The company said it would hit organic net revenue growth of 35-40 per cent, up from 30 per cent, for the 12 months ending 31 July. It had already pushed this forecast up from 20 per cent in October. First half sales of around £85m represent an increase of 62 per cent on the first half of last year.
After Kin and Carta’s last full-year results, we suggested the market had already priced in significant earnings growth. AH
Redrow (RDW) saw the average selling price of its homes increase by 8 per cent to £419,000, outstripping material cost price inflation which is guided at 6 per cent for the full financial year. Interim operating profit increased by 15 per cent to £205m, with the underlying margin restored to the 2019 level of 19.5 per cent. The housebuilder said that it is now more difficult to secure sub-contractors and is experiencing planning delays, as local authority planning teams struggle with resourcing issues. Another £10m has been set aside to meet the government’s cladding funding programme. MR
Consensus-beating profits and premium growth brought insurer Beazley (BEZ) to a turning point in its Covid recovery: restoring the dividend. The speciality insurer raised dividends by 5 per cent from 2019, but the news was somewhat marred by the accompanying announcement that the company will cut back to a single yearly payment.

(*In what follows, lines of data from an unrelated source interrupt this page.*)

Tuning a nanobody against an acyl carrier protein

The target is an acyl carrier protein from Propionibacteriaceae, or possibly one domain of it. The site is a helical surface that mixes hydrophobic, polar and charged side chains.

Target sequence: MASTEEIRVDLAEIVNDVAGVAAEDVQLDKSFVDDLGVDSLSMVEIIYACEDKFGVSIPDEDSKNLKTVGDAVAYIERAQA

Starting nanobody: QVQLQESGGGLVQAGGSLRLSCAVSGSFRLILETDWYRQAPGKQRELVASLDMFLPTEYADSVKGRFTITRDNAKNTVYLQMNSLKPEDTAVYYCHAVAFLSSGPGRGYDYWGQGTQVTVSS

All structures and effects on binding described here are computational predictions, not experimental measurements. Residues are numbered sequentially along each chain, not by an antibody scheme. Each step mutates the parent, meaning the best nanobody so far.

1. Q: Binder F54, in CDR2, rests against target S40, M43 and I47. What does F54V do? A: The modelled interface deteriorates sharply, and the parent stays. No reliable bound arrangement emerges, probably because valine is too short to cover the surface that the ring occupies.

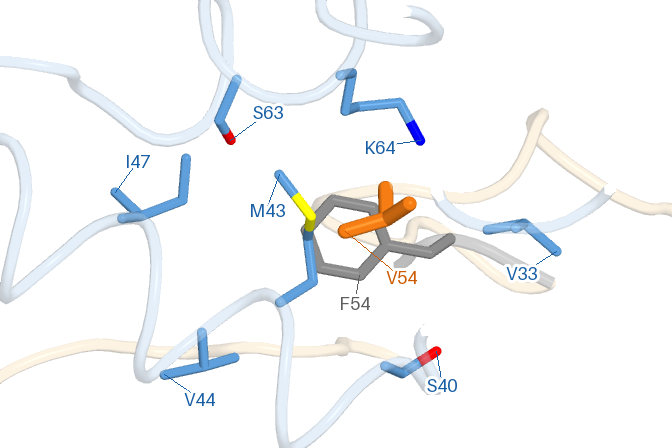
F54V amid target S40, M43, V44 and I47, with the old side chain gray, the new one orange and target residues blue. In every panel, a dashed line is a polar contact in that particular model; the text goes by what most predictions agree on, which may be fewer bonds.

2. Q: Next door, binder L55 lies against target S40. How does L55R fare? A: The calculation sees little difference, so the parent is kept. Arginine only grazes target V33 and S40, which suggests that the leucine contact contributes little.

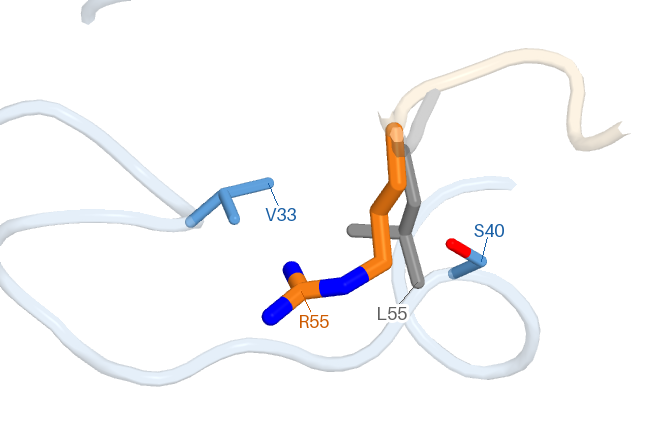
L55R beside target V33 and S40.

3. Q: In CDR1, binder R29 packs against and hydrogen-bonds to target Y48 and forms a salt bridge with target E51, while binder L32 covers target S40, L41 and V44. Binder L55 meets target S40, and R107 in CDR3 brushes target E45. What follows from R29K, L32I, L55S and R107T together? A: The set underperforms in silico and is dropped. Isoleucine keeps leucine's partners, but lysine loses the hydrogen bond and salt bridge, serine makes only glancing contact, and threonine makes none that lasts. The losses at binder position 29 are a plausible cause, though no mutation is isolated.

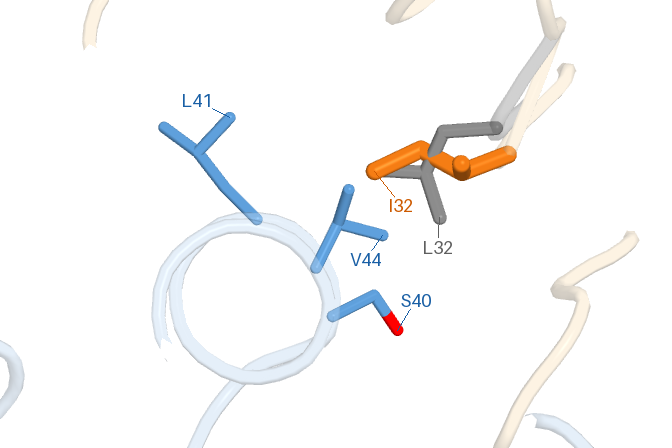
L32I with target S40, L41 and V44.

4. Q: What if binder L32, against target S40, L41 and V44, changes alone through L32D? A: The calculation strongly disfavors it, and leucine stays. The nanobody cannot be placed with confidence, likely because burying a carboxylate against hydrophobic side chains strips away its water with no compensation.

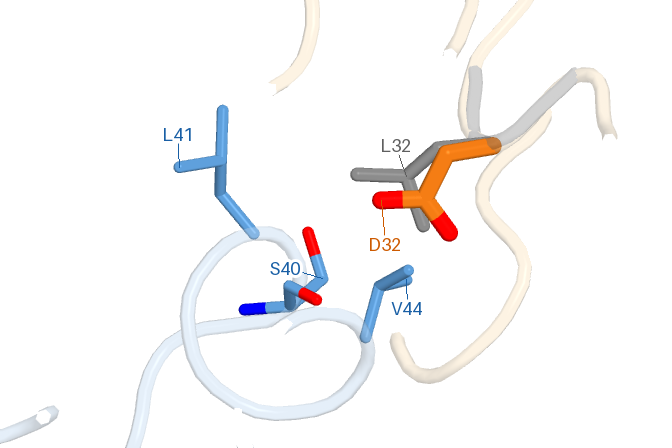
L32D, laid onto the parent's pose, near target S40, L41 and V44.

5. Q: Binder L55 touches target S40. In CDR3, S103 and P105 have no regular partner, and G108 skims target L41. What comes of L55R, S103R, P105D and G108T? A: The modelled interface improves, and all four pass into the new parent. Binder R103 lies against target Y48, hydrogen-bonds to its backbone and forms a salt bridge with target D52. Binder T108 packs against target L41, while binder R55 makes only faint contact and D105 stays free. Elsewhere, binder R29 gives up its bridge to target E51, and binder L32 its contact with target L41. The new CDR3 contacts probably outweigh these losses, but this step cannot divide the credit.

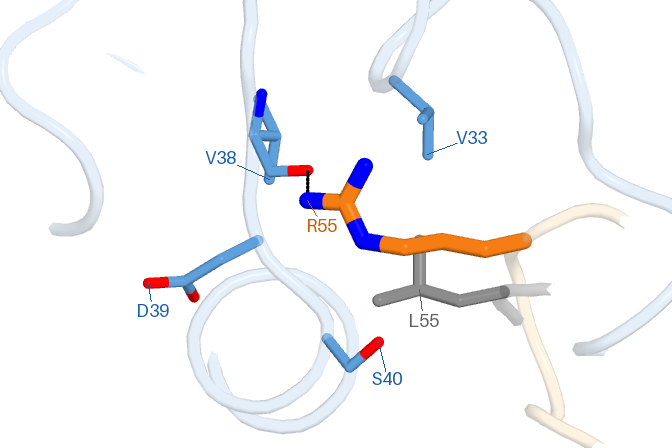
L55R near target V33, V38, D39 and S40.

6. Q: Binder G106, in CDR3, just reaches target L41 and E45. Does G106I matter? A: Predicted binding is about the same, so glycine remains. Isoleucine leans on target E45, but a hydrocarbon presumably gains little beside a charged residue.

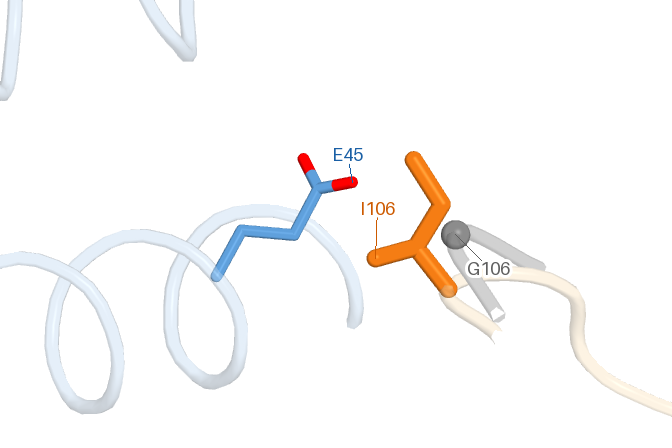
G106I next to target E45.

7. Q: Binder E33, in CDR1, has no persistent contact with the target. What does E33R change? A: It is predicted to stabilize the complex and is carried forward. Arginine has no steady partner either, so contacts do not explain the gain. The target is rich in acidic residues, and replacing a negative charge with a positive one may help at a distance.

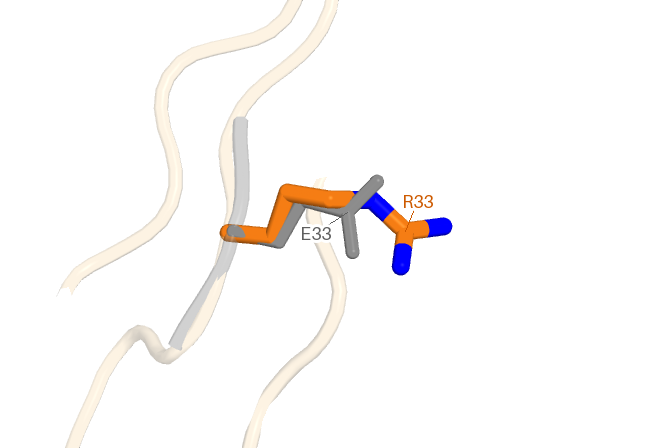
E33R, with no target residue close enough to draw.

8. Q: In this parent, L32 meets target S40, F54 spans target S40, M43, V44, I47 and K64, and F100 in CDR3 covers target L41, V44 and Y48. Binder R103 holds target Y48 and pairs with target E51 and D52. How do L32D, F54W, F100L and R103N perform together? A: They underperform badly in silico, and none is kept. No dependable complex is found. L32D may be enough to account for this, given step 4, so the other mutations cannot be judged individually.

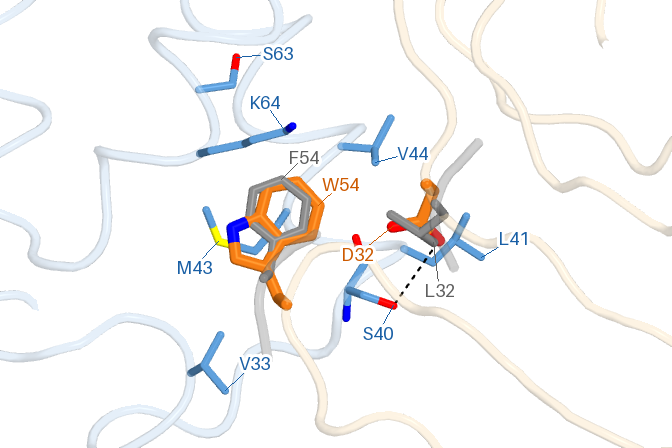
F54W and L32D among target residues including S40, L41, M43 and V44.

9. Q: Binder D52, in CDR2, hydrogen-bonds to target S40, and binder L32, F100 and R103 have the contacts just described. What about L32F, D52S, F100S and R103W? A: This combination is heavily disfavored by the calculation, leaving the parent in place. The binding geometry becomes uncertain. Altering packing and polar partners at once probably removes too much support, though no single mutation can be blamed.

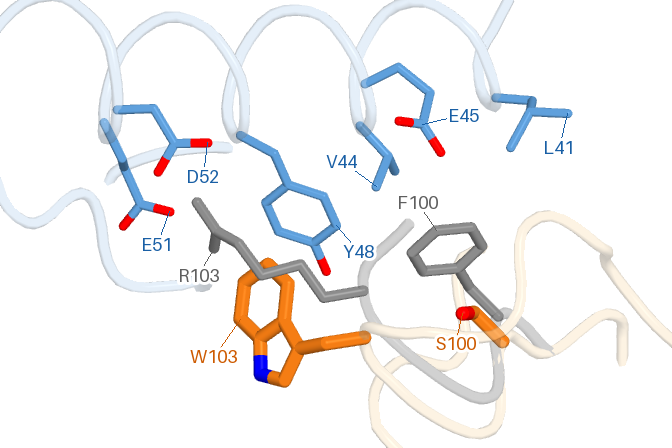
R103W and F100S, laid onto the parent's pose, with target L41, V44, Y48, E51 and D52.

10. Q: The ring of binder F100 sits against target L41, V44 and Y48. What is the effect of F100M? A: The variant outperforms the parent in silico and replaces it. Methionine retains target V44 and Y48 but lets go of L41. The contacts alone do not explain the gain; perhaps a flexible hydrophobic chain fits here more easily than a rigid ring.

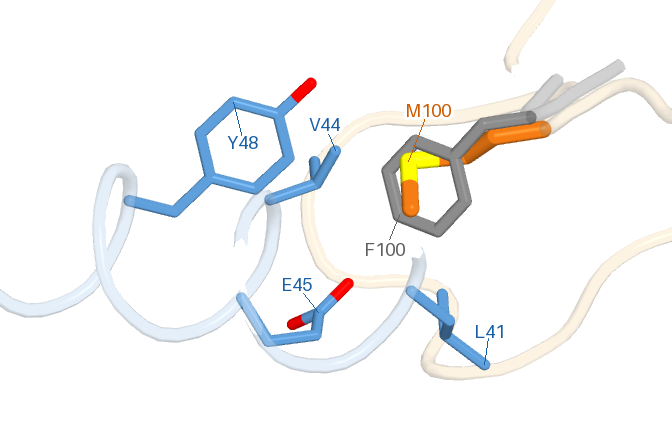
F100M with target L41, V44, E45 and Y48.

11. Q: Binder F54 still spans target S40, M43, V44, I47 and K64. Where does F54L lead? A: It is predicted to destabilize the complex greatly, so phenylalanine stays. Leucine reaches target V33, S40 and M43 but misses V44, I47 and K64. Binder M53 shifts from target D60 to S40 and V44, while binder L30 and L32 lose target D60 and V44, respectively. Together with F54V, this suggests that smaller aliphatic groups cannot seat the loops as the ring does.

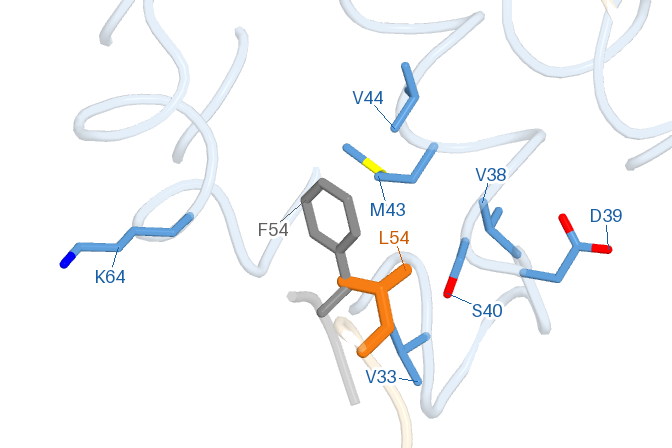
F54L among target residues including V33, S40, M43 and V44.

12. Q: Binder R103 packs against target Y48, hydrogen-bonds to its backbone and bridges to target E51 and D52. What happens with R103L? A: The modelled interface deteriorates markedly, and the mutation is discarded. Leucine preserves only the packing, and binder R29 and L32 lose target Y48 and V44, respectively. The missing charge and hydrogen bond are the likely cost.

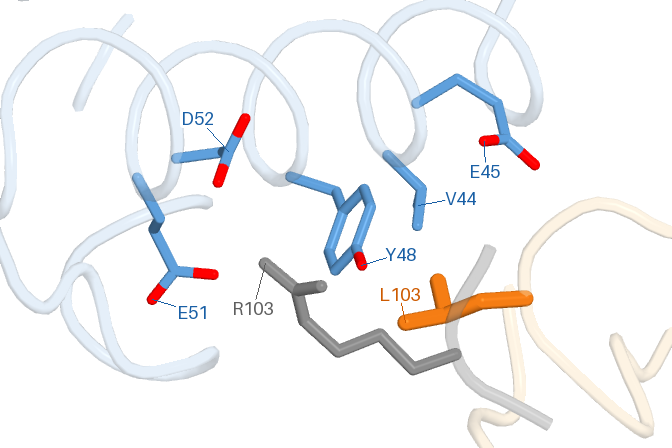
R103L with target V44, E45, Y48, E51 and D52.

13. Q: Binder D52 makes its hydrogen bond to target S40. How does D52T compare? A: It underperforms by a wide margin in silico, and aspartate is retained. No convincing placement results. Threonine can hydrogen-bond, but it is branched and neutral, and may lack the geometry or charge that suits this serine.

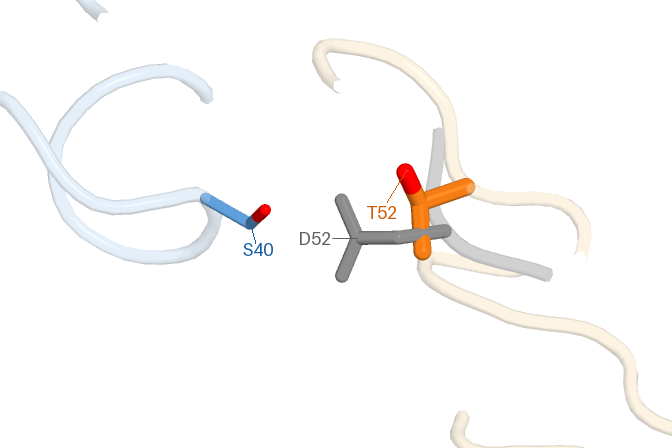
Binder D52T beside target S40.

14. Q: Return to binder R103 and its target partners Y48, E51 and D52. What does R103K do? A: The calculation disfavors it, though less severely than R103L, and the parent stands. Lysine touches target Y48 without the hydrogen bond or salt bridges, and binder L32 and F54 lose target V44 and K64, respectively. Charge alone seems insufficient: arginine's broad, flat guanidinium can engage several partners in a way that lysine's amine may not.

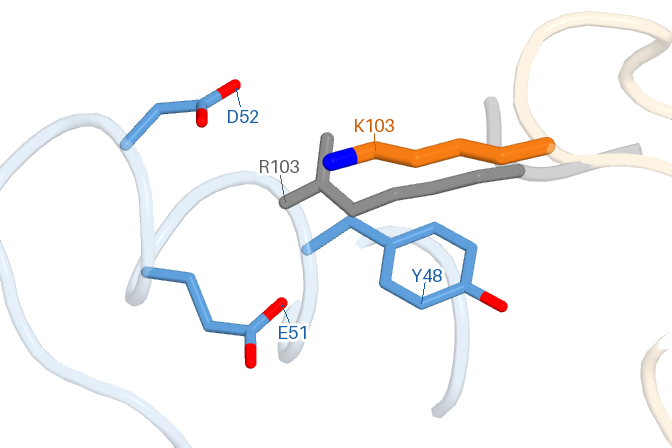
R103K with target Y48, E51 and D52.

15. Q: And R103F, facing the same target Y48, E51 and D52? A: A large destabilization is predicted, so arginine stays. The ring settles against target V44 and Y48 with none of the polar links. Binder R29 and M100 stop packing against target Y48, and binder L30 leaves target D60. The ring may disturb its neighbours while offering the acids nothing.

A heavy burden of Covid-related insurance claims swung the Lloyd’s of London insurer to a $50mn (£36.8mn) loss-before-tax in 2020, and dividends were suspended.
Beazley is now safely back in the green, with gross premiums rising 30 per cent to $4.6bn in the year to the end of December, and net claims retreating by 7 per cent to a more manageable $1.8bn thanks to fewer marine, property and contingency claims. MT
Relx (REL), a global provider of data and decision tools, has announced a £500m share buyback scheme following a strong year of trading. Its risk & business arm is performing particularly well, as demand for fraud prevention tools increases. Management also noted stronger than usual growth in its science and legal divisions.
However, its performance has been hampered by currency movements, which decreased revenue growth by 6 per cent. (The group reports in sterling, but the majority of its sales are in US dollars). JS
Stocks in Europe are broadly higher again on Thursday, with the FTSE 100 again making a new pandemic high as it edges closer to 7,700. US markets ended higher on Wednesday, led by a strong rally for tech and communications. The Nasdaq jumped over 2 per cent and the S&P 500 gained 1.5 per cent, powered in part by good earnings from Disney (DIS) and Uber (UBER).
The Fed’s Mester said that while "each meeting is going to be in play" this year, she doesn’t see any “compelling case” to start with 50bps. Today's US CPI inflation report could go a long way to telling us whether the FOMC goes with 50bps in March or just the 25bps. Core inflation is expected to rise by 0.4 per cent, or 7.2 per cent year-over-year. US 10yr yields are static around 1.94 per cent, 2s at 1.36 per cent in anticipation of a bunch of rate hikes this year and next.
These comments from HSBC’s Steven Major: "We cannot rule out higher yields near-term but have not changed our lower-for-longer bond yield forecasts... Today our end-2022 forecast is 1.5 per cent and for end-2023 it is 1.0 per cent.” In other words, the Fed can hike but it’s only going to have to reverse at some stage on long-term growth implications.